The objective of this study was to compare immunologic, virologic, and clinical outcomes between living human immunodeficiency virus (HIV)-infected individuals who had a diagnosis of lymphoma versus outcomes in a control group of cancer-free, HIV-infected patients.
In this matched cohort study, patients in the case group were survivors of incident lymphomas that occurred between 1997 and June 2010. Controls were living, cancer-free, HIV-infected patients who were matched to cases at a 4:1 ratio by age, sex, nadir CD4 cell count, and year of HIV diagnosis. The date of lymphoma diagnosis served as the baseline in cases and in the corresponding controls.

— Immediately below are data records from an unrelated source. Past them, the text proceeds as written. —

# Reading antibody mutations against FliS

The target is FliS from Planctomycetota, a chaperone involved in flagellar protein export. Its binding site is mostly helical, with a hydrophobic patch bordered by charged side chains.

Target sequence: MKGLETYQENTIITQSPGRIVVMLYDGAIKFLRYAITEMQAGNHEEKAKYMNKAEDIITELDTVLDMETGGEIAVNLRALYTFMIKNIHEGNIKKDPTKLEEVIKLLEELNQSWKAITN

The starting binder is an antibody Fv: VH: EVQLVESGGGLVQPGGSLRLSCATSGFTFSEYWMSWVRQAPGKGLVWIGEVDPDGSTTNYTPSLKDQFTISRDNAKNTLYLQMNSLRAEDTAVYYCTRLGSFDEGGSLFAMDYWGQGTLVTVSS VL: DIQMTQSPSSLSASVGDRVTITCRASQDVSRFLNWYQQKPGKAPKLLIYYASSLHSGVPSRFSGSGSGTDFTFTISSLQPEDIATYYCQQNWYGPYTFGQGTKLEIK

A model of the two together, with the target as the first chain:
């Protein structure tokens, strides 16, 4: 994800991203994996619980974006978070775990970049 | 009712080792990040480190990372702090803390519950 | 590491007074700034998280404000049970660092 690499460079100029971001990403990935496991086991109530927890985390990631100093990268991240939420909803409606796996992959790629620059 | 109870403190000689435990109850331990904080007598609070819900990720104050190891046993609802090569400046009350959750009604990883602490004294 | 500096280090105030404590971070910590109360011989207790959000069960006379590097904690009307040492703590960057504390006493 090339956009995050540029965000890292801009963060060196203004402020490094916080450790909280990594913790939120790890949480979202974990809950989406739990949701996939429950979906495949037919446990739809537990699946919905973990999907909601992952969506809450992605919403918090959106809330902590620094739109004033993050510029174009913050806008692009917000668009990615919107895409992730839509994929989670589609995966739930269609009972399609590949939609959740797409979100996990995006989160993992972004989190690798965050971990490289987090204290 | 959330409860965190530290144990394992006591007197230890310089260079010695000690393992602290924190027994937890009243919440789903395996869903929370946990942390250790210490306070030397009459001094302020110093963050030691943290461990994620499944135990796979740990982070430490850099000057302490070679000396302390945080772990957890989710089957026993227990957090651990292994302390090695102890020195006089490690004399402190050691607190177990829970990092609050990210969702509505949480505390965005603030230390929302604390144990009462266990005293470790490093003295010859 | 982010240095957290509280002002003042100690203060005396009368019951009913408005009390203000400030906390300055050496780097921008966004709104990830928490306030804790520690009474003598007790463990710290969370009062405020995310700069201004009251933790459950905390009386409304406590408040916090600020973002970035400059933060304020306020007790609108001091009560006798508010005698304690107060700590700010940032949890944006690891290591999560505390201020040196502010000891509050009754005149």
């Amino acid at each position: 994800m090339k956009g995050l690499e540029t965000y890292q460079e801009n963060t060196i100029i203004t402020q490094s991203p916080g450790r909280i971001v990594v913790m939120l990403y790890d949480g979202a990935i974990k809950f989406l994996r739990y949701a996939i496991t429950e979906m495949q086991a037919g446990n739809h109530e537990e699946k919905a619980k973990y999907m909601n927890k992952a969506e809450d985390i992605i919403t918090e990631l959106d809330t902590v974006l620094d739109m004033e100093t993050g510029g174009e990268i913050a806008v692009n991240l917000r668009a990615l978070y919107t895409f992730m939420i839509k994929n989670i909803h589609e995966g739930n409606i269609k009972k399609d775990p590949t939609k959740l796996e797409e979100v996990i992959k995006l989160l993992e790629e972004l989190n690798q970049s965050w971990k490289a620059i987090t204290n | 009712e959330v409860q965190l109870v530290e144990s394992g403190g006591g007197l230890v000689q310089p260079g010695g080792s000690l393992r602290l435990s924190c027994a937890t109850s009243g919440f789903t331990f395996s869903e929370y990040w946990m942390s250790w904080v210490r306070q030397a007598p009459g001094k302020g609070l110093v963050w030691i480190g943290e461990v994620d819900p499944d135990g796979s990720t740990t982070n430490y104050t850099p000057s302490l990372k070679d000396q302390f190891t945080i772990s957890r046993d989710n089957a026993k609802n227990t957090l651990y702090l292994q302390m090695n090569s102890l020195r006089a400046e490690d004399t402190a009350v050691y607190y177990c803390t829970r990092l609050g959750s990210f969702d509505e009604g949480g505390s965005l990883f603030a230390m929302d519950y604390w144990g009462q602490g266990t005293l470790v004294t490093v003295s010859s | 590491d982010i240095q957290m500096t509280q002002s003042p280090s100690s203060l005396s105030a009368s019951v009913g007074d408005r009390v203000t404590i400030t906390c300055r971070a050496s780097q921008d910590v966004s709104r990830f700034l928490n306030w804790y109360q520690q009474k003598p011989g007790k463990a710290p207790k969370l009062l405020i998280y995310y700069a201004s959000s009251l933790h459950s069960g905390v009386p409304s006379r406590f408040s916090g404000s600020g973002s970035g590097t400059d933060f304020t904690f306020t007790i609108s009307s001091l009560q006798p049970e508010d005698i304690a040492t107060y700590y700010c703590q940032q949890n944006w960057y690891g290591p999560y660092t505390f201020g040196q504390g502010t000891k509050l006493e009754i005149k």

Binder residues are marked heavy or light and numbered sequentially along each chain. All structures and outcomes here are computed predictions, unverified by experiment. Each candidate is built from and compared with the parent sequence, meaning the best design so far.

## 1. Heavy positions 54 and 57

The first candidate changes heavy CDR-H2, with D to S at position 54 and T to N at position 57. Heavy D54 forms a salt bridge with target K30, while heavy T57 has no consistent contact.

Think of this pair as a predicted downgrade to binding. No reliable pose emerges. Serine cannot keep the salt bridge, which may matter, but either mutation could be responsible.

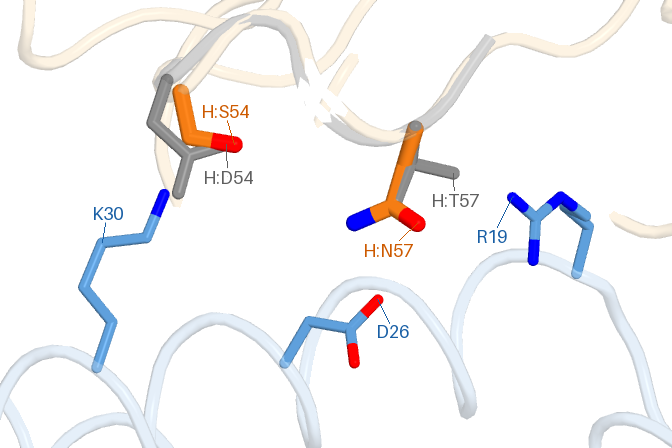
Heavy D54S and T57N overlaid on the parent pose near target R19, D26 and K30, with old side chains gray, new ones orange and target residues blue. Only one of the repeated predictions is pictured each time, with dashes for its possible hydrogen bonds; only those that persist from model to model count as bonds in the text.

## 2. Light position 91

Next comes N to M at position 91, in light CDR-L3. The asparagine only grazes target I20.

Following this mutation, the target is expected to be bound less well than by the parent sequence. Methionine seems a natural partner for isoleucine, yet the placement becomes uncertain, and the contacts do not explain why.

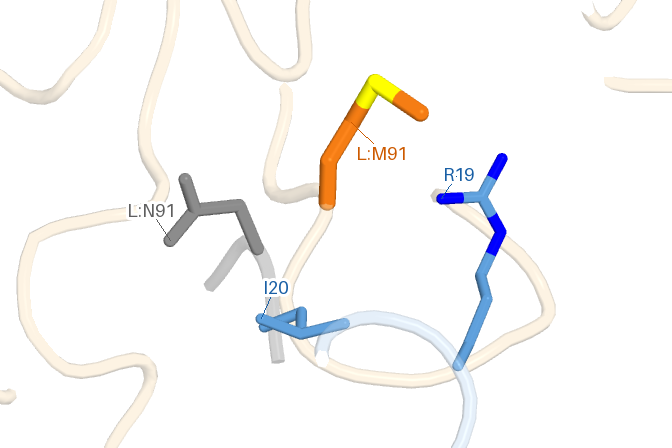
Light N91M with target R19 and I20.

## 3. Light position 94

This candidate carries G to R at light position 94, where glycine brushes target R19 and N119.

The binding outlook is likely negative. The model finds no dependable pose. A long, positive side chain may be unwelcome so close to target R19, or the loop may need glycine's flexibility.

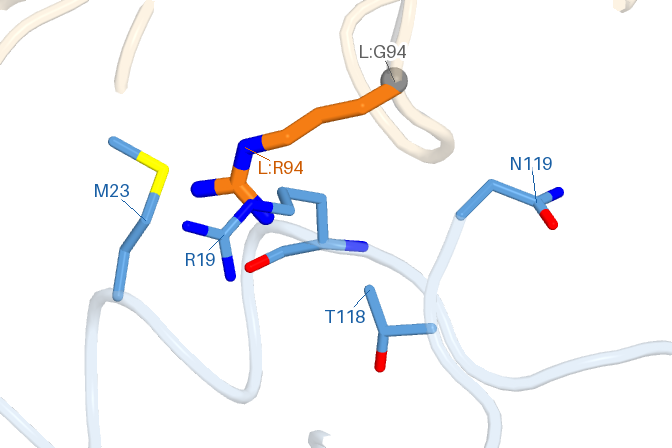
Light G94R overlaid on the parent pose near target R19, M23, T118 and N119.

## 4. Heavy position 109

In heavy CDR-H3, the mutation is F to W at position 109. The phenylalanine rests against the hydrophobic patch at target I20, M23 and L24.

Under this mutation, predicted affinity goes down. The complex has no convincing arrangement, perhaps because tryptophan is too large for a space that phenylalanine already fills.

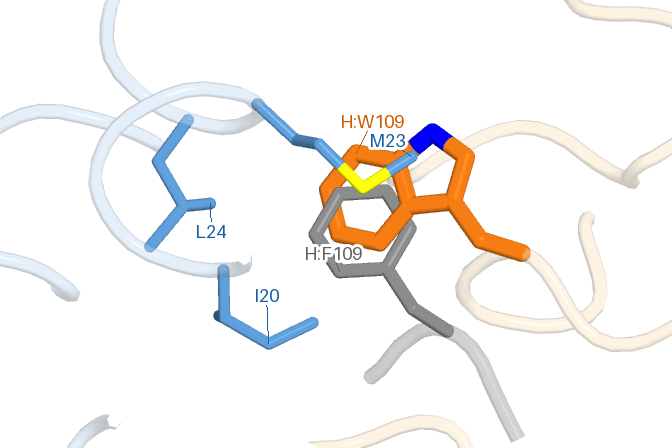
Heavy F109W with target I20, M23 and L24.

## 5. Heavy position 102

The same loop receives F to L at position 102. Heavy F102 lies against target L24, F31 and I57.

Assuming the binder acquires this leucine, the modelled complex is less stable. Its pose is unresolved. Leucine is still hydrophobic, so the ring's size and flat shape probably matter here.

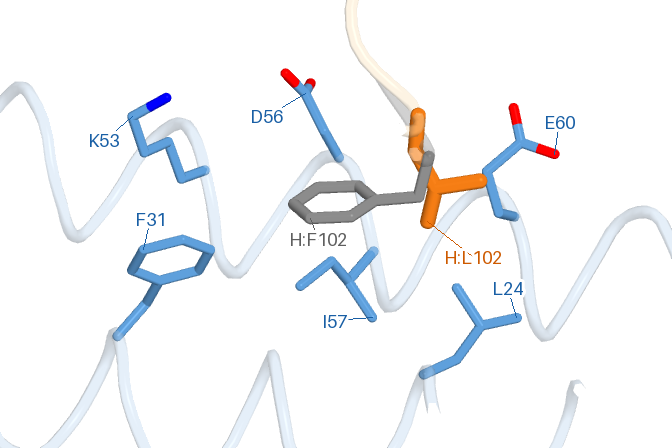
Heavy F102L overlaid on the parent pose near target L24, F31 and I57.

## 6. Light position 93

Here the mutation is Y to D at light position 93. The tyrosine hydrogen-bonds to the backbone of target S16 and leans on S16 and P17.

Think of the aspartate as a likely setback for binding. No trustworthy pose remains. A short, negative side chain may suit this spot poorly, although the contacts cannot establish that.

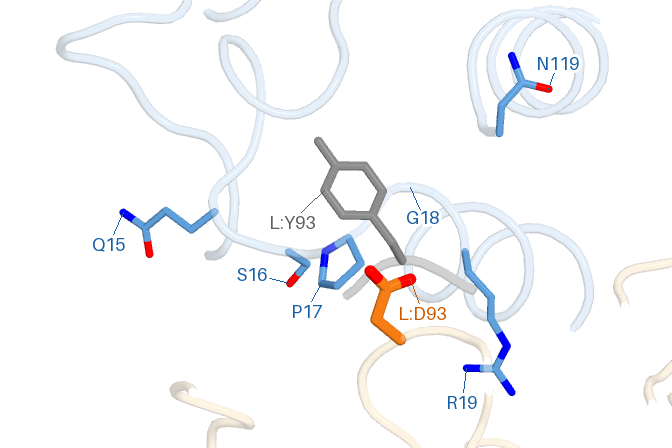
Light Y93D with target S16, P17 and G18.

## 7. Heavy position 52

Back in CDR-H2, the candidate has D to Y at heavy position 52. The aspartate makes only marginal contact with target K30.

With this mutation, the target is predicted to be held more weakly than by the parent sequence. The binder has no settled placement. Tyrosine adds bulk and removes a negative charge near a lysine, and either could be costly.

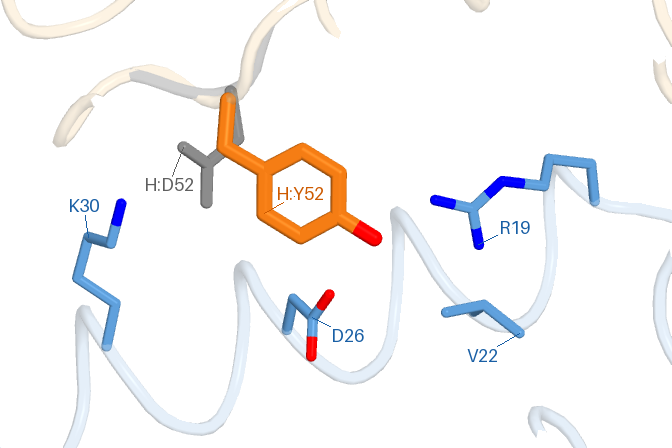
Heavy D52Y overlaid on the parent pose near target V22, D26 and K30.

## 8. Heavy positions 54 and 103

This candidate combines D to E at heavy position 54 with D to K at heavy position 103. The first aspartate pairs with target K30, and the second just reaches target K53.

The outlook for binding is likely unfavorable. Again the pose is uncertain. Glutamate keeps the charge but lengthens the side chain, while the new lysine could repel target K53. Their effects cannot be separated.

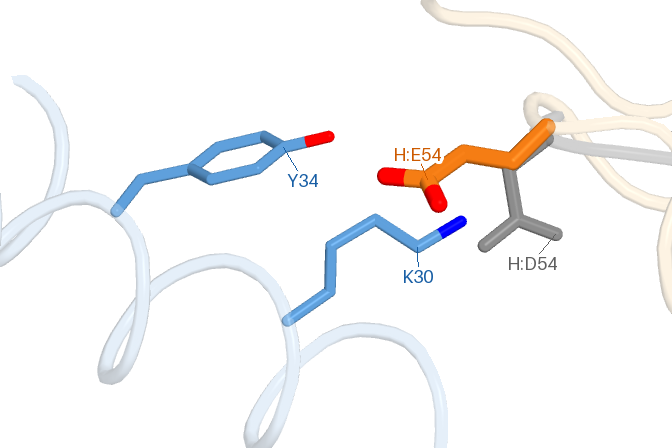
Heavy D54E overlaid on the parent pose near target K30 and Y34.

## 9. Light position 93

In total, 62 patients (cases) who had lymphoma (20 with Hodgkin disease [HD] and 42 with non-Hodgkin lymphoma [NHL]) were compared with 211 controls. The overall median follow-up was 4.8 years (interquartile range, 2.0-7.9 years). The CD4 cell count at baseline was 278 cells/mm3 (interquartile range, 122-419 cells/mm3) in cases versus 421 cells/mm3 (interquartile range, 222-574 cells/mm3) in controls (P = .003). At the last available visit, the CD4 cell count was 412 cells/mm3 (range, 269-694 cells/mm3) in cases versus 518 cells/mm3 (interquartile range, 350-661 cells/mm3) in controls (P = .087). The proportion of patients who achieved virologic success increased from 30% at baseline to 74% at the last available visit in cases (P = .008) and from 51% to 81% in controls (P = .0286). Patients with HD reached higher CD4 cell counts at their last visit than patients with NHL (589 cells/mm3 [range, 400-841 cells/mm3] vs 332 cells/mm3 [interquartile range, 220-530 cells/mm3], respectively; P = .003). Virologic success was similar between patients with HD and patients with NHL at the last visit. Forty cases (65%) and 76 controls (36%) experienced at least 1 clinical event after baseline (P < .0001); cases were associated with a shorter time to occurrence of the first clinical event compared with controls (P < .0001).
HIV-infected lymphoma survivors experienced more clinical events than controls, especially during the first year of follow-up, but they reached similar long-term immunologic and virologic outcomes. Cancer 2013;119:2710–2719. © 2013 American Cancer Society.